Resmen şuanda onları röntgenliyor duruma düştüm. Allah'ım al canımı.
Kendimi toplarlayarak hemen lavaboya attım. Müzik, ışık ve alkolün de vermiş olduğu etkiyle kendimi tam anlamıyla alev alev hissediyordum.
Ellerime su alarak boynuma ve alnıma falan götürdüm. Çantamın içinden çıkardığım lip glossumu dudaklarıma götürdüm. Tam o sırada tuvaletin kapısı açıldı ve içeri Doğa girdi.
Bu durum beni neden bu kadar üzmüştü bilmiyorum ama saçma bir şekilde kapıdan Uraz'ın gelmesini bekliyordum.
Niye kadınlar tuvaletine gelsin ki. Abartma Alev. Kendine gel kızım.
Doğa'da beni görünce hiç şaşırmadı. Sanki burada olduğumu biliyor gibiydi.

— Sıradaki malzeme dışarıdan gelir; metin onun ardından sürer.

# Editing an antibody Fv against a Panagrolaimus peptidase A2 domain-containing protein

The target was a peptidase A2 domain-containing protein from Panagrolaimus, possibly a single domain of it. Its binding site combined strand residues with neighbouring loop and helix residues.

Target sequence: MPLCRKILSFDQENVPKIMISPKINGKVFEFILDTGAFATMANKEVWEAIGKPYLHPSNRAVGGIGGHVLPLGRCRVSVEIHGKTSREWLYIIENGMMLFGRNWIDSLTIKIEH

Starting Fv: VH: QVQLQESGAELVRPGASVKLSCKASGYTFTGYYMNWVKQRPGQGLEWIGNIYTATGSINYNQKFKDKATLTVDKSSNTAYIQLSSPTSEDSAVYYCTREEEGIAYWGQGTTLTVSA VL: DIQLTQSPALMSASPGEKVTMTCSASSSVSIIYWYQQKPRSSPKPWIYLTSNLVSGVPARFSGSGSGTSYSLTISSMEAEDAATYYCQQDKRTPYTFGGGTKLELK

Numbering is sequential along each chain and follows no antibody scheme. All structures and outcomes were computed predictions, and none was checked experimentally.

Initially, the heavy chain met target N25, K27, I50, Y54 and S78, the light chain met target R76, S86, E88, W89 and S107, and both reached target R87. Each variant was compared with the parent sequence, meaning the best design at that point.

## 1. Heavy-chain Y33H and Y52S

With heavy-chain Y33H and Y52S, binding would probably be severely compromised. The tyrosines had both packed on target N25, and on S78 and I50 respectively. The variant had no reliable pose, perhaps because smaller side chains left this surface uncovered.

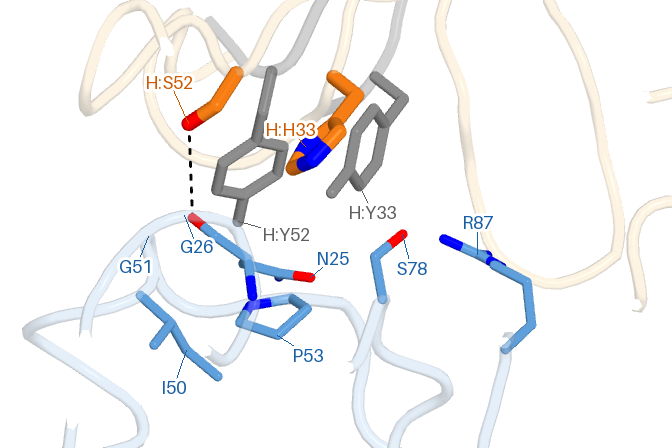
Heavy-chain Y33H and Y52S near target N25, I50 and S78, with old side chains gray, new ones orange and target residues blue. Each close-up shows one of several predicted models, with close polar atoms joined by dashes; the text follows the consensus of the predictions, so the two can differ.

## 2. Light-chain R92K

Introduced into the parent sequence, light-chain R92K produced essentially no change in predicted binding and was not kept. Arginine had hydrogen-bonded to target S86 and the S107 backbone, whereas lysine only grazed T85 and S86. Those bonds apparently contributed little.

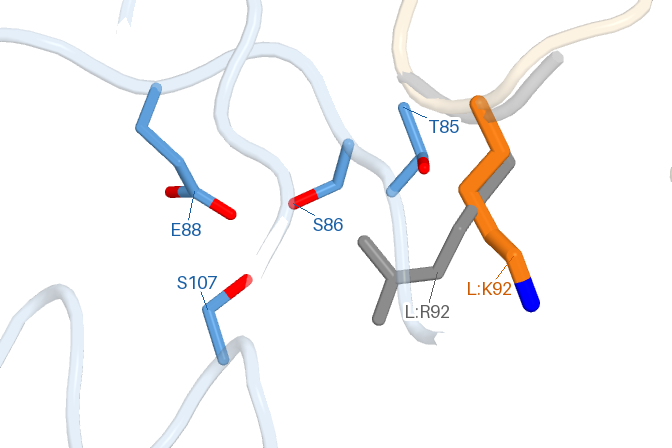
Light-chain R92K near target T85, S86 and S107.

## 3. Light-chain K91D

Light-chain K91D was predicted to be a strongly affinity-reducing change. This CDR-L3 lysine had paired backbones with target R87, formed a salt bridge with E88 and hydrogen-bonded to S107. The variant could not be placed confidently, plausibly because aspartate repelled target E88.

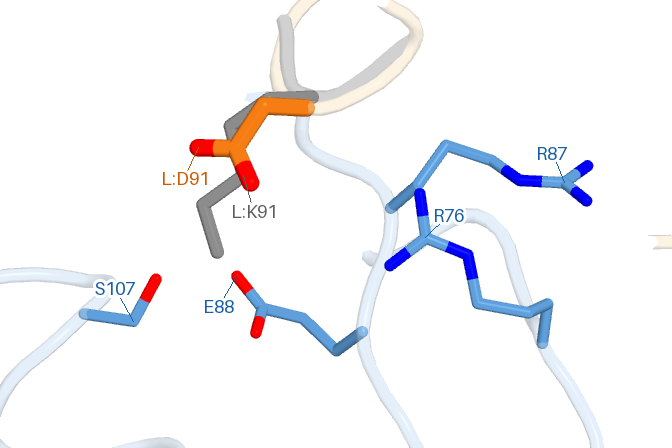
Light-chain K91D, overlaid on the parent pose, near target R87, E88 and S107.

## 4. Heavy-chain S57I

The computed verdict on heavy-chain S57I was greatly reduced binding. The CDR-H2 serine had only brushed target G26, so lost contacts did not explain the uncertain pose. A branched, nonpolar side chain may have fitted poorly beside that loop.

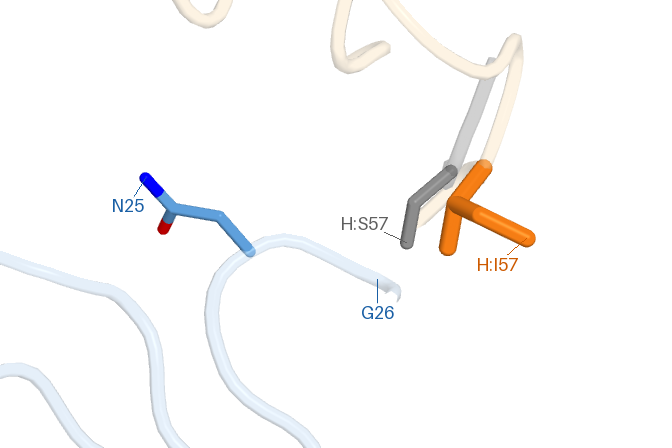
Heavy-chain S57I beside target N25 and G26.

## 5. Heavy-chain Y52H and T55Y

O da aynanın karşısına geçip çantasından çıkardığı ruju dudaklarına götürdü.
"Bu rujlarda çok kalitesiz. Öpüşünce hemen çıkıyor ." Dedi. Bu gerekli bilgi ile beni aydınlattığın için çok teşekkür ederim amına koyayım.

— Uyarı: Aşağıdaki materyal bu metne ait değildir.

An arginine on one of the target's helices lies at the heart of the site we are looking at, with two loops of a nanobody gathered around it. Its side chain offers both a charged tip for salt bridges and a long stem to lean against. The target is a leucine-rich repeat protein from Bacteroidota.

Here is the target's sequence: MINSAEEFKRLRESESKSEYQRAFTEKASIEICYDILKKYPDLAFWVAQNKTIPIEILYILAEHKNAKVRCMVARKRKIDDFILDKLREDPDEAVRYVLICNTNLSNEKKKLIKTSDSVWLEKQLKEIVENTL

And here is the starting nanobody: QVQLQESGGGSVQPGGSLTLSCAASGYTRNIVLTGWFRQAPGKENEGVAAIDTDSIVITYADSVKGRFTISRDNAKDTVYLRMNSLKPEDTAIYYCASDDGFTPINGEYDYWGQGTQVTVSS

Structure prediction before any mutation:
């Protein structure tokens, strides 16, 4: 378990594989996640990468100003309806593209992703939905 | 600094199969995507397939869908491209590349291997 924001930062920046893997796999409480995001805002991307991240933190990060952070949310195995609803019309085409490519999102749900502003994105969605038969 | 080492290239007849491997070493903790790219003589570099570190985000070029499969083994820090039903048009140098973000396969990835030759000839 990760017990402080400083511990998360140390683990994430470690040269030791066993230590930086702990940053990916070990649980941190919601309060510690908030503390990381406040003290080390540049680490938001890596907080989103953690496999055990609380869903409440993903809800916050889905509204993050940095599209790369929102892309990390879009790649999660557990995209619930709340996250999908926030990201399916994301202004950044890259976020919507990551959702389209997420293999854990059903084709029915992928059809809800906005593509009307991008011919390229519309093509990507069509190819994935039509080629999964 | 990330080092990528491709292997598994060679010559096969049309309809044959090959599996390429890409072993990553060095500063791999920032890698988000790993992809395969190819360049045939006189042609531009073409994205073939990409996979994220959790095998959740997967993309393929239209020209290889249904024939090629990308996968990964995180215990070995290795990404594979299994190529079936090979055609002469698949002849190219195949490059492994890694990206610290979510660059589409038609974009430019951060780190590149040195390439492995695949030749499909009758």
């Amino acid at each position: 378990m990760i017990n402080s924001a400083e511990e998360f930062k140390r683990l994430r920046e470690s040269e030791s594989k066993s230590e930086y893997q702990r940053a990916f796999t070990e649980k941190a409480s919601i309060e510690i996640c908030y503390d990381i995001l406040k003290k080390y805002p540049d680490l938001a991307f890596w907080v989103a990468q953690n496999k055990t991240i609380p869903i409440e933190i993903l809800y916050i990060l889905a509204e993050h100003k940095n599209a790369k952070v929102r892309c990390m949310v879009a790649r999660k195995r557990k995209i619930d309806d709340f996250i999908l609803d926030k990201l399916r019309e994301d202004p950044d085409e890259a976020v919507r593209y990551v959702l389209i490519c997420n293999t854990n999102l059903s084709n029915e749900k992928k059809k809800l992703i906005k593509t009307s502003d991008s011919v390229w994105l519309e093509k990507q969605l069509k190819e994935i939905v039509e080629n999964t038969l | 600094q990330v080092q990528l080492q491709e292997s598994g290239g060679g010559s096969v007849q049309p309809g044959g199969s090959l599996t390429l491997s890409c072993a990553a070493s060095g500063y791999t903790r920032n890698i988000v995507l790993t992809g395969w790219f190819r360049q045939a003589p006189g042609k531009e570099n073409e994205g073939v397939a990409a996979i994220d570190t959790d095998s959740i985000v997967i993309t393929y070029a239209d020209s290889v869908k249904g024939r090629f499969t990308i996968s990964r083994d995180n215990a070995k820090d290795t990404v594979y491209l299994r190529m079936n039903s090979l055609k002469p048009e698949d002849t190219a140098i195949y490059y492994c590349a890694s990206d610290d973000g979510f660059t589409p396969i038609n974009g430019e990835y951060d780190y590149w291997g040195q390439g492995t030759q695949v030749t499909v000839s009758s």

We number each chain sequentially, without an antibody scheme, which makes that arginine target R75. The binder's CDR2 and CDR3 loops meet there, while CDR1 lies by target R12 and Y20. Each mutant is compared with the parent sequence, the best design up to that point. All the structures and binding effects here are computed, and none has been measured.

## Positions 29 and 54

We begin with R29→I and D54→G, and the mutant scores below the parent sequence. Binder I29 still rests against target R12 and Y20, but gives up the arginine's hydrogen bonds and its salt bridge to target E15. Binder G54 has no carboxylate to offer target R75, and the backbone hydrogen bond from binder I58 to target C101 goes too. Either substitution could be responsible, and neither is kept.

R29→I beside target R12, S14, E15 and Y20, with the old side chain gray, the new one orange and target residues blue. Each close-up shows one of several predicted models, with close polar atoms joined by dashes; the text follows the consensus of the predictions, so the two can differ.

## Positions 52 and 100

Cevap vermedim. Kendi kendine konuşup susar mıydı acaba?
"Aaa sen o kızsın, sabah karşılaştığım. Öyle değil mi?" Diye sordu.
Adı gibi de biliyordu.
"Evet, tanışamadık galiba ben Alev." Diyerek elimi uzattım. Belli ki kendi kendine konuşarak susmayacaktı.
Rujunu sürüp çantasına attıktan sonra o da aynı şekilde elini uzattı. "Ben de Doğa. Uraz'ın sevgilisiyim." Dediğinde kusmamak için kendimi zor tuttum.
Bir kadın için kendini bir adamın sevgilisi olarak tanıtması ne kadar acınası bir davranıştı haberi var mıydı acaba?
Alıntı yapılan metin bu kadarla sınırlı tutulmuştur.